伤害我,会让她心情好一些,哪怕她没有说出口。」
「我明白,只有我的痛苦,甚至我的死亡,才能让重压之中的妹妹坚持下去。」
「如此一来,不只是为了黑曜鲤——我也能不再那么愧疚了。」
「这令我感到喜悦。」
白吻鸢收紧了手臂,黑曜鲤的额头抵在她的肩窝里,温热的眼泪透过修女服的薄薄布料渗进来,沾湿了锁骨。
“无论是什么样的痛苦,我都会承受住的。”
白吻鸢的声音平稳而清晰,像调音器校准过的音叉。
“因为——我爱你,黑曜鲤。”
“我也……爱你……姐姐……”
哭声不绝于耳,混杂着表达爱意的言语。
黑曜鲤的声音被泪水浸泡得发皱,每一个音节都湿漉漉的,像是从很深很深的水底浮上来的气泡。
但白吻鸢知晓。
那只是因为善良的黑曜鲤无法说出残忍的话。
无法说出那句真正表达自己内心的话语。
「『你为什么还不去死』——她说不出口。

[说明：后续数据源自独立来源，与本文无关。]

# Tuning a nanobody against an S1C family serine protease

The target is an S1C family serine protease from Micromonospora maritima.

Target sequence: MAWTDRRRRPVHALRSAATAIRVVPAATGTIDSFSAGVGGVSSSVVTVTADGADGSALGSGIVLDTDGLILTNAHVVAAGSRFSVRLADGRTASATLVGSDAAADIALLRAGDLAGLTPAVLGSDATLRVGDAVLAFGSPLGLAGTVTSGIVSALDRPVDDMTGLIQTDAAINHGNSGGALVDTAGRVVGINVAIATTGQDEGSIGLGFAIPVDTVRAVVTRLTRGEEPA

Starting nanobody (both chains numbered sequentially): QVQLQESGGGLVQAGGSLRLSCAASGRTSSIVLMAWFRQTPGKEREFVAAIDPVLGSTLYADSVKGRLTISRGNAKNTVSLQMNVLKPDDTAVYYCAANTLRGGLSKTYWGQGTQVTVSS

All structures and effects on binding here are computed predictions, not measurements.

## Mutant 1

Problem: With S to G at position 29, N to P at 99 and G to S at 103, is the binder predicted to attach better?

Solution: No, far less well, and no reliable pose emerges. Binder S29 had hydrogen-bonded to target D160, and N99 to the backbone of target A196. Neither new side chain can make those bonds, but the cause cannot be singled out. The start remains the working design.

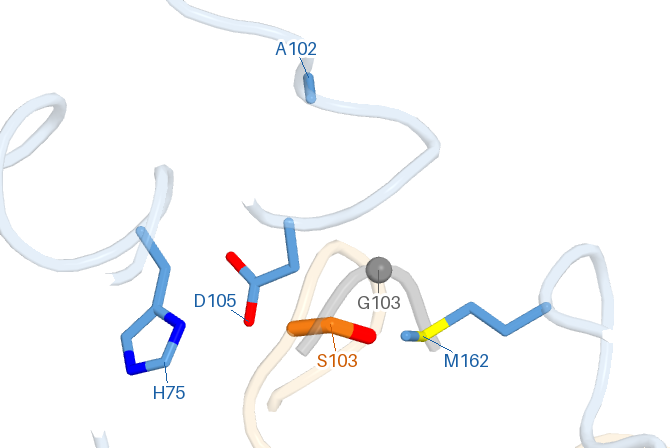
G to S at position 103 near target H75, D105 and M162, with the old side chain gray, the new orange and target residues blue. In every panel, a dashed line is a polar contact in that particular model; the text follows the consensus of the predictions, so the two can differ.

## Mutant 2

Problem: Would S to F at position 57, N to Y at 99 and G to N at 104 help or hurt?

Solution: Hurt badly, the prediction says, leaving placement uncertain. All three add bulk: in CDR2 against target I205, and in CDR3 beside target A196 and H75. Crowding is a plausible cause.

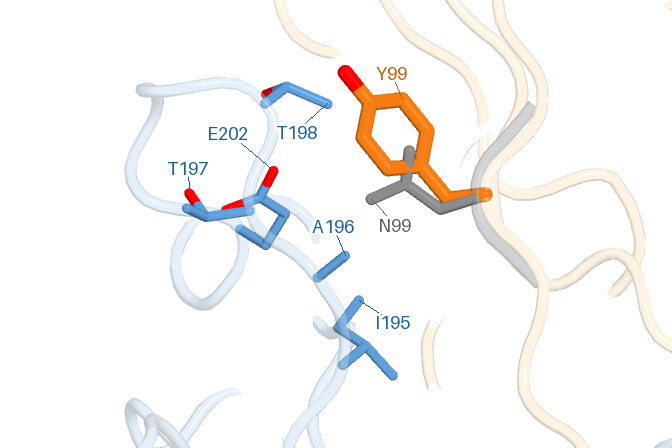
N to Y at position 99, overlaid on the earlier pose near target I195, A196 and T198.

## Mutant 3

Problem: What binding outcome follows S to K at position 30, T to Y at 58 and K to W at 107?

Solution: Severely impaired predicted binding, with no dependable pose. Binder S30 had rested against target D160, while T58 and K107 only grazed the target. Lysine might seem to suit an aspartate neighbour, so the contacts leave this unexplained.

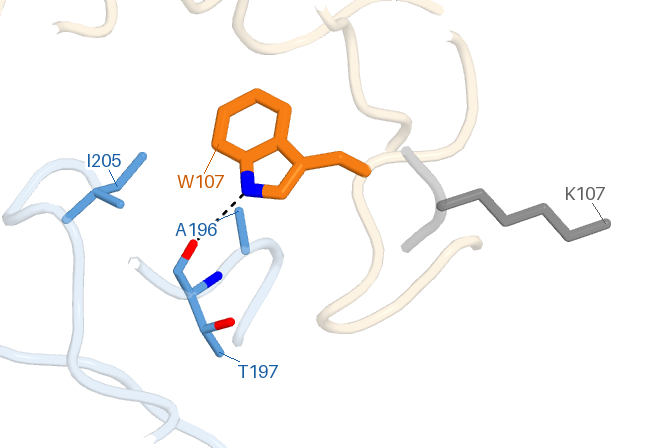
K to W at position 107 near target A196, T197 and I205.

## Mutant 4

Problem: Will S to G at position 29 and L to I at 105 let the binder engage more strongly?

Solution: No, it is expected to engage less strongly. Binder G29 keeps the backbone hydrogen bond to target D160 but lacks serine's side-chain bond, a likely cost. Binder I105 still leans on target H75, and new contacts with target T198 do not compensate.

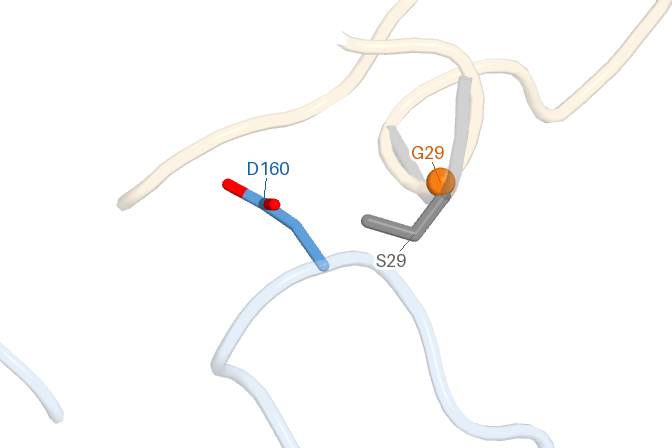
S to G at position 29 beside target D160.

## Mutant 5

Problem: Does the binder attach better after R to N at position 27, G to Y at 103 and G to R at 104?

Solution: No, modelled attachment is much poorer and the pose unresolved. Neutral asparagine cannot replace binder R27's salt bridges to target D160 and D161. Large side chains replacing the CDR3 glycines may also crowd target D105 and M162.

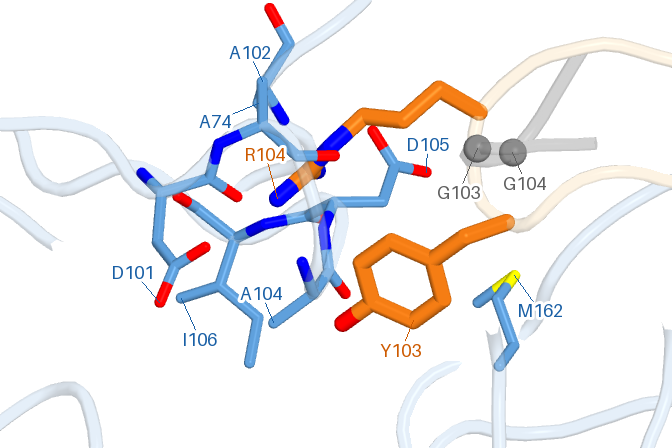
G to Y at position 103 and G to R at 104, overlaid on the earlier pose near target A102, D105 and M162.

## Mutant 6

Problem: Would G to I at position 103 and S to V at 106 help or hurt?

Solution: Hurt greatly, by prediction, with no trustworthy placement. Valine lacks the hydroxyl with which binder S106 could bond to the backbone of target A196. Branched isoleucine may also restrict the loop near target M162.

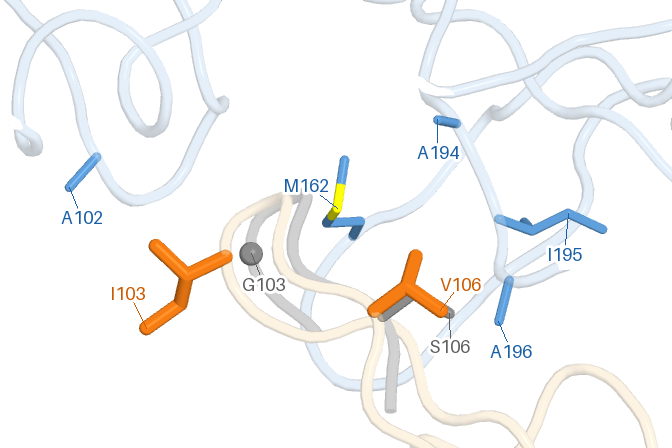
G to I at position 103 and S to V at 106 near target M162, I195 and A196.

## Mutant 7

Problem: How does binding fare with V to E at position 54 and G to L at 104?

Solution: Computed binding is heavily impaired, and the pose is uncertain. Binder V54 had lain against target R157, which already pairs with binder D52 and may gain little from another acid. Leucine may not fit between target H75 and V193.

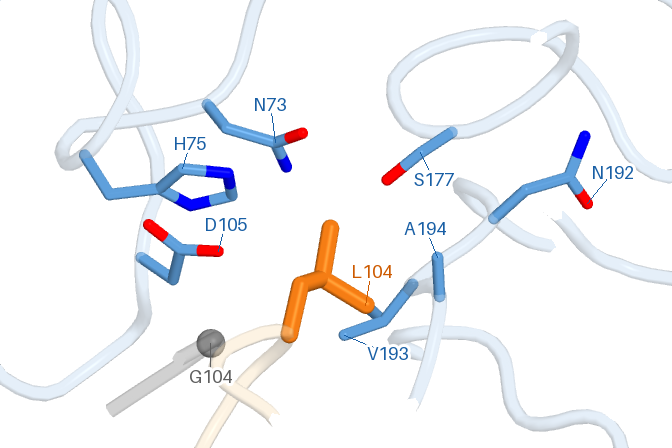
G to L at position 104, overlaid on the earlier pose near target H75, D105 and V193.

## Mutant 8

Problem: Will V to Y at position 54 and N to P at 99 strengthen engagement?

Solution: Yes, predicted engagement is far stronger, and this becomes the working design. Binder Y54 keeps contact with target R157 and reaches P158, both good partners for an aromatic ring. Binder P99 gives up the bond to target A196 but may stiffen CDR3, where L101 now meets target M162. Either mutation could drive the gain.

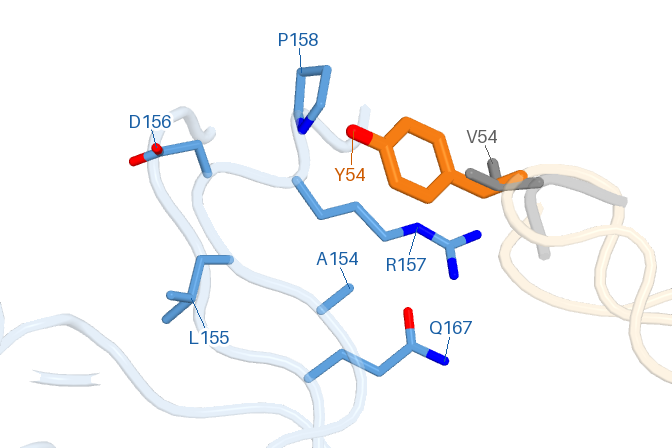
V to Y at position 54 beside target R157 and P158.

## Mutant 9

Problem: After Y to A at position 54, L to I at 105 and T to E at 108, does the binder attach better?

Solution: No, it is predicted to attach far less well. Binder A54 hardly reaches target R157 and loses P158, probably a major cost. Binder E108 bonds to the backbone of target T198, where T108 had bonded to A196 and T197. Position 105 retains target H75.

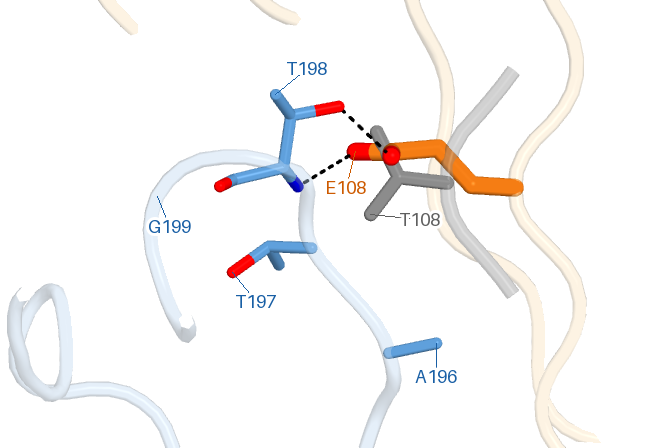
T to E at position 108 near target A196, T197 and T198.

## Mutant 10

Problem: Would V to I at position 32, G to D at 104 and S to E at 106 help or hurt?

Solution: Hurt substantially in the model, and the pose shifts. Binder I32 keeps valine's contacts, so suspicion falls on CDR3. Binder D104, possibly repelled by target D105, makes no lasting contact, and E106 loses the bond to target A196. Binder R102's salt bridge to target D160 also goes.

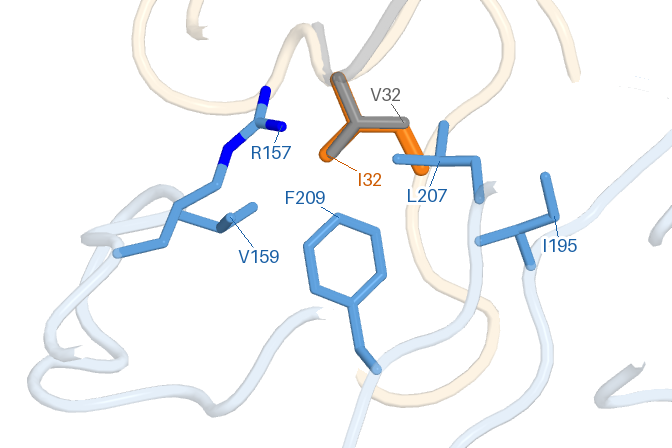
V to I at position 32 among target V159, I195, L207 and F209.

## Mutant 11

」
黑曜鲤是一边怜悯着白吻鸢,一边憎恨着白吻鸢的矛盾存在。
怜悯和憎恨都是真的,温柔和残忍也都是真的。
正因为两者都是真的,所以才更加痛苦。
痛苦到只有通过伤害姐姐,才能找到一点点出口。
「没错。」
白吻鸢轻轻拍着黑曜鲤的后背,手指穿过妹妹的长发。
「这就是我之前一直没去上学的原因。」
「我不需要感受到幸福。
只有痛——身体上的,或者精神上的——才能让我好受一些。」
「这也是,我和妹妹之间独特的羁绊。」
「为了偿还之前对黑曜鲤造成的痛苦,我会更加努力的。所以——」
白吻鸢微微偏过头,嘴唇贴近黑曜鲤的耳畔。
声音很轻,像是在说一个只属于两个人的秘密。
“黑曜鲤,我想重新去上学。”
「哪怕黑曜鲤什么都不说,我也能理解她。」
「也会主动再靠近死亡一步。」
「等到死去的那一天——」
「就是我还清一切给妹妹,让她不再因为我而痛苦的那一天。」
黑曜鲤的哭声停了一瞬。
然后,白吻鸢感觉到环在自己腰上的手臂收紧了一点。
很轻,很小心,像是怕用力了就会把什么东西捏碎。
“……嗯。”
黑曜鲤的声音闷在姐姐的肩窝里,几乎听不见。
窗外的阳光照进来,落在两个人身上。
白吻鸢看不见光,但能感觉到温度。
暖的。
不烫也不凉,像一只很轻很轻的手,搭在她裸露的肩头。